Rosamond Sprague argues that good and bad cannot be the same and are, in fact, different from each other, exemplifying this by examining the concept of war; if both good and bad were the same, then by doing a great deal of harm, one would also be doing the opposing side the greatest of good. Dissoi Logoi, also called dialexeis, is a two-fold argument, which considers each side of an argument in hopes of coming to a deeper truth. It is similar to a form of debate with oneself and holds that contradiction is an inevitable consequence of discourse. Daniel Silvermintz notes that while the Dissoi Logoi purports to offer a consideration of both the absolutist and relativist positions, the latter chapters defending the sophists demonstrate its allegiance to the relativist position.

=== Rhetoric ===
In ancient Greece, students of rhetoric would be asked to speak and write for both sides of a controversy. Rhetorician John Poulakos sees the concept of Dissoi Logoi as the ability or practice of providing a contrary argument at any point on any issue. He says that people must be persuaded to one side or the other in order to act, and this is accomplished through Dissoi Logoi. Edward Schiappa put the concept into the following form: "X can be Y and not-Y."

There are many 5th and 4th century BC works that touch upon similar concepts mentioned in the Dissoi Logoi. The Dissoi Logoi's attempt to argue an issue from both sides is reminiscent of Plato's Protagoras, which was presumably written after the Dissoi Logoi. It could be that the Dissoi Logoi could have been derived from Protagoras himself, and may have even been an influence on Plato while he was writing his Protagoras. A definite parallel can be drawn between the thoughts of Protagoras as recounted by Plato, and the rhetorical methods used in the Dissoi Logoi. The exercise considers demonstrating contrasting arguments in a single oration a method of demonstrating skill. Protagoras stated that every argument had two contradicting sides, both of which could be argued. This idea emphasizes the power and versatility of language. Dissoi Logoi considers that rhetoric can be situational.

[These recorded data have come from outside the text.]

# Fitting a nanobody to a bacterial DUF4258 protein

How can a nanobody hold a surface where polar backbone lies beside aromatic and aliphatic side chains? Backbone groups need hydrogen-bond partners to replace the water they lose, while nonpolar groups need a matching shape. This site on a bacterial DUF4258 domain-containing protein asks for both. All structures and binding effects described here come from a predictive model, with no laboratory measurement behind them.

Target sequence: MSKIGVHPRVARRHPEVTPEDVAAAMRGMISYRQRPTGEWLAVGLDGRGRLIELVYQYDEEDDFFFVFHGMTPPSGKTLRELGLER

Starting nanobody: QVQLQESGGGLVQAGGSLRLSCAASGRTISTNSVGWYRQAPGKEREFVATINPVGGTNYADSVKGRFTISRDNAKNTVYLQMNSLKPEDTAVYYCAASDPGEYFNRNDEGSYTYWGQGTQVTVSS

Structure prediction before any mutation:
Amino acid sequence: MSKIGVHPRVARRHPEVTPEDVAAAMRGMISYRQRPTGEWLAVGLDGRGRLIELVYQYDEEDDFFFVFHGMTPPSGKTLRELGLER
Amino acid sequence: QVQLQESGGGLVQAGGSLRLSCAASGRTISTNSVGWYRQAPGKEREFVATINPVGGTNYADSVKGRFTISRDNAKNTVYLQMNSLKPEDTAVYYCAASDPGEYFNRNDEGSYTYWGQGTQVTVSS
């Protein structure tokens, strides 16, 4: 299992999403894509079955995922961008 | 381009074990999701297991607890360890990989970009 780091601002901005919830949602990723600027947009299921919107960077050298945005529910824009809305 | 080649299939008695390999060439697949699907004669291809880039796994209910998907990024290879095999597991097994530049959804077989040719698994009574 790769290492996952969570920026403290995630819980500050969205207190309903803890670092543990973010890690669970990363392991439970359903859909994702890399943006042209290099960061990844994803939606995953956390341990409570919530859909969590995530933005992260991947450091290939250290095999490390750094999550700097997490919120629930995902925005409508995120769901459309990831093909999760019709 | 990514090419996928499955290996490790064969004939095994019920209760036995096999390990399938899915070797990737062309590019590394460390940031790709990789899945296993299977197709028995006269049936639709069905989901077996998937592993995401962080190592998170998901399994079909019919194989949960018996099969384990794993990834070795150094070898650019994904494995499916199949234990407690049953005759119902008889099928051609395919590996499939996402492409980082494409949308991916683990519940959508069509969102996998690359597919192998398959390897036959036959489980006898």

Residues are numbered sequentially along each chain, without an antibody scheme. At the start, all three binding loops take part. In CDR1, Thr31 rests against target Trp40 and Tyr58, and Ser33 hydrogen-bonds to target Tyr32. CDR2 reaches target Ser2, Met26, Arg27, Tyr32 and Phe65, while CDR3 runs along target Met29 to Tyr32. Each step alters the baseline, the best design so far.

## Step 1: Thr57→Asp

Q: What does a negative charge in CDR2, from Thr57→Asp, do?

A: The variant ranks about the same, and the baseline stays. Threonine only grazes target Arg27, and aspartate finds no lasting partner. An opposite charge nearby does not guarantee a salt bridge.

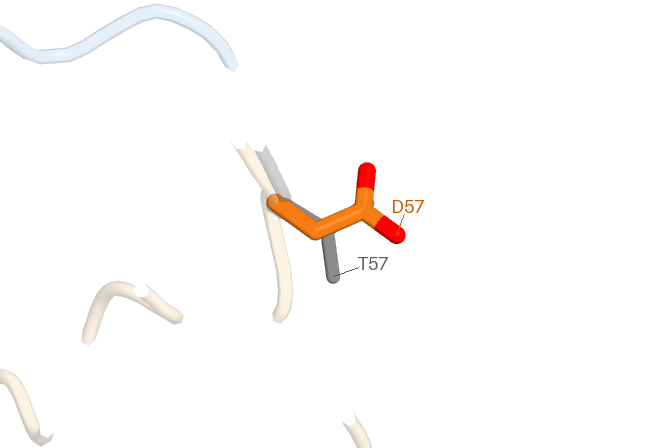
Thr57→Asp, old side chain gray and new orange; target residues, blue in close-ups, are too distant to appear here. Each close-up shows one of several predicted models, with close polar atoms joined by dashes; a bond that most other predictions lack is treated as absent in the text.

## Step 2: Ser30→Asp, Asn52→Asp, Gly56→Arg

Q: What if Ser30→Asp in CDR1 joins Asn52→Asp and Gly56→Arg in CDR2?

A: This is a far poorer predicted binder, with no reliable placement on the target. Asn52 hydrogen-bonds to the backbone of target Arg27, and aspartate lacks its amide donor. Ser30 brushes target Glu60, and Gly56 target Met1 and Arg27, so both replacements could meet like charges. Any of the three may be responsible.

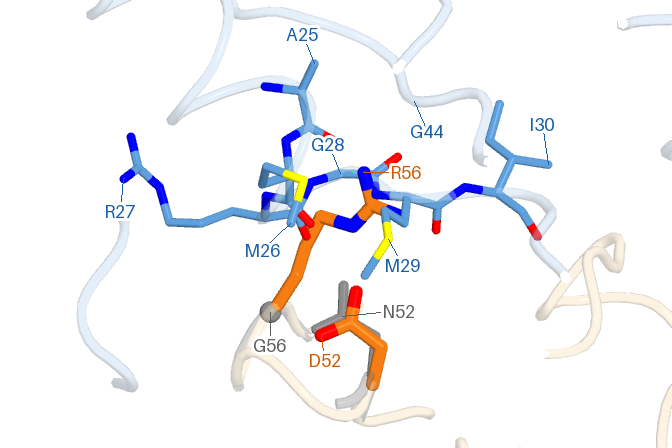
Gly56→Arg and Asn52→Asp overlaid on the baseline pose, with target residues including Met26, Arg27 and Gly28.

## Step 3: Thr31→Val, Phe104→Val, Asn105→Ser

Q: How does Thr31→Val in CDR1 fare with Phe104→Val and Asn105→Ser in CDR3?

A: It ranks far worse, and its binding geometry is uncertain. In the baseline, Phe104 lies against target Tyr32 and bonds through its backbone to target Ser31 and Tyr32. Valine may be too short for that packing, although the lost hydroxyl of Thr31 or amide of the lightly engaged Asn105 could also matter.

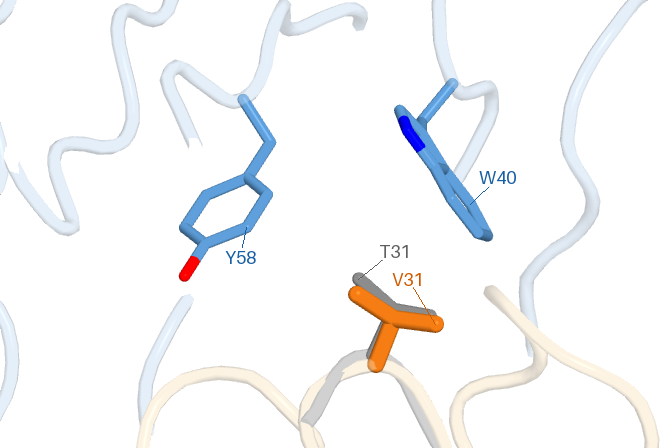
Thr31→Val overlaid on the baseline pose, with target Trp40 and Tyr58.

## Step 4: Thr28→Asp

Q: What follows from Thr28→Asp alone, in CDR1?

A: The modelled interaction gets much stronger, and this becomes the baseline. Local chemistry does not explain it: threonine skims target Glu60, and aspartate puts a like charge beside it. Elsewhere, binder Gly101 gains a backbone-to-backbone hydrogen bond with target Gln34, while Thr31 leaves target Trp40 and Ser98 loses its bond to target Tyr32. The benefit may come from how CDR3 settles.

On the true purpose of the Dissoi Logoi, one scholar writes "it could be a serious, and hence disappointingly bad treatise; a heavy-handed spoof of such (Sophist) works; a workbook for dialecticians...It is almost impossible to say anything about the Dissoi Logoi that goes beyond mere conjecture."

The Dissoi Logoi speaks in detail about the acquisition of language in humans, which is ultimately determined to be learned, not inherent (6.12). The author comes to this conclusion through the question, "What if a Greek child is born in Greece and immediately sent to live in Persia?", with the answer being that the child would speak Persian, not Greek, and therefore language must be learned. A similar debate is waged in Herodotus's Histories 2.2, where an Egyptian king, Psammetichus, attempts to determine the world's first language by raising two newborns completely in lack of language. The children independently begin to speak Phrygian, which is then determined to be the first language of man. Both Herodotus, and the author of the Dissoi Logoi seem to have invested thought into the developments of language.

==Publication==
All surviving manuscript copies of Dissoi Logoi are appended to manuscripts of the works of the Pyrrhonist philosopher Sextus Empiricus. Dissoi Logoi was first published by Stephanus in 1570, as an appendix to his edition of Diogenes Laërtius, where it is divided into five chapters. Thomas Gale first published a version of it with a commentary of his own in 1671. The first edition with an apparatus criticus was published by Ernst Weber in 1897.

==Bibliography==
- T. M. Robinson (ed.), Contrasting Arguments: An Edition of the Dissoi Logoi, London, Arno Press, 1979.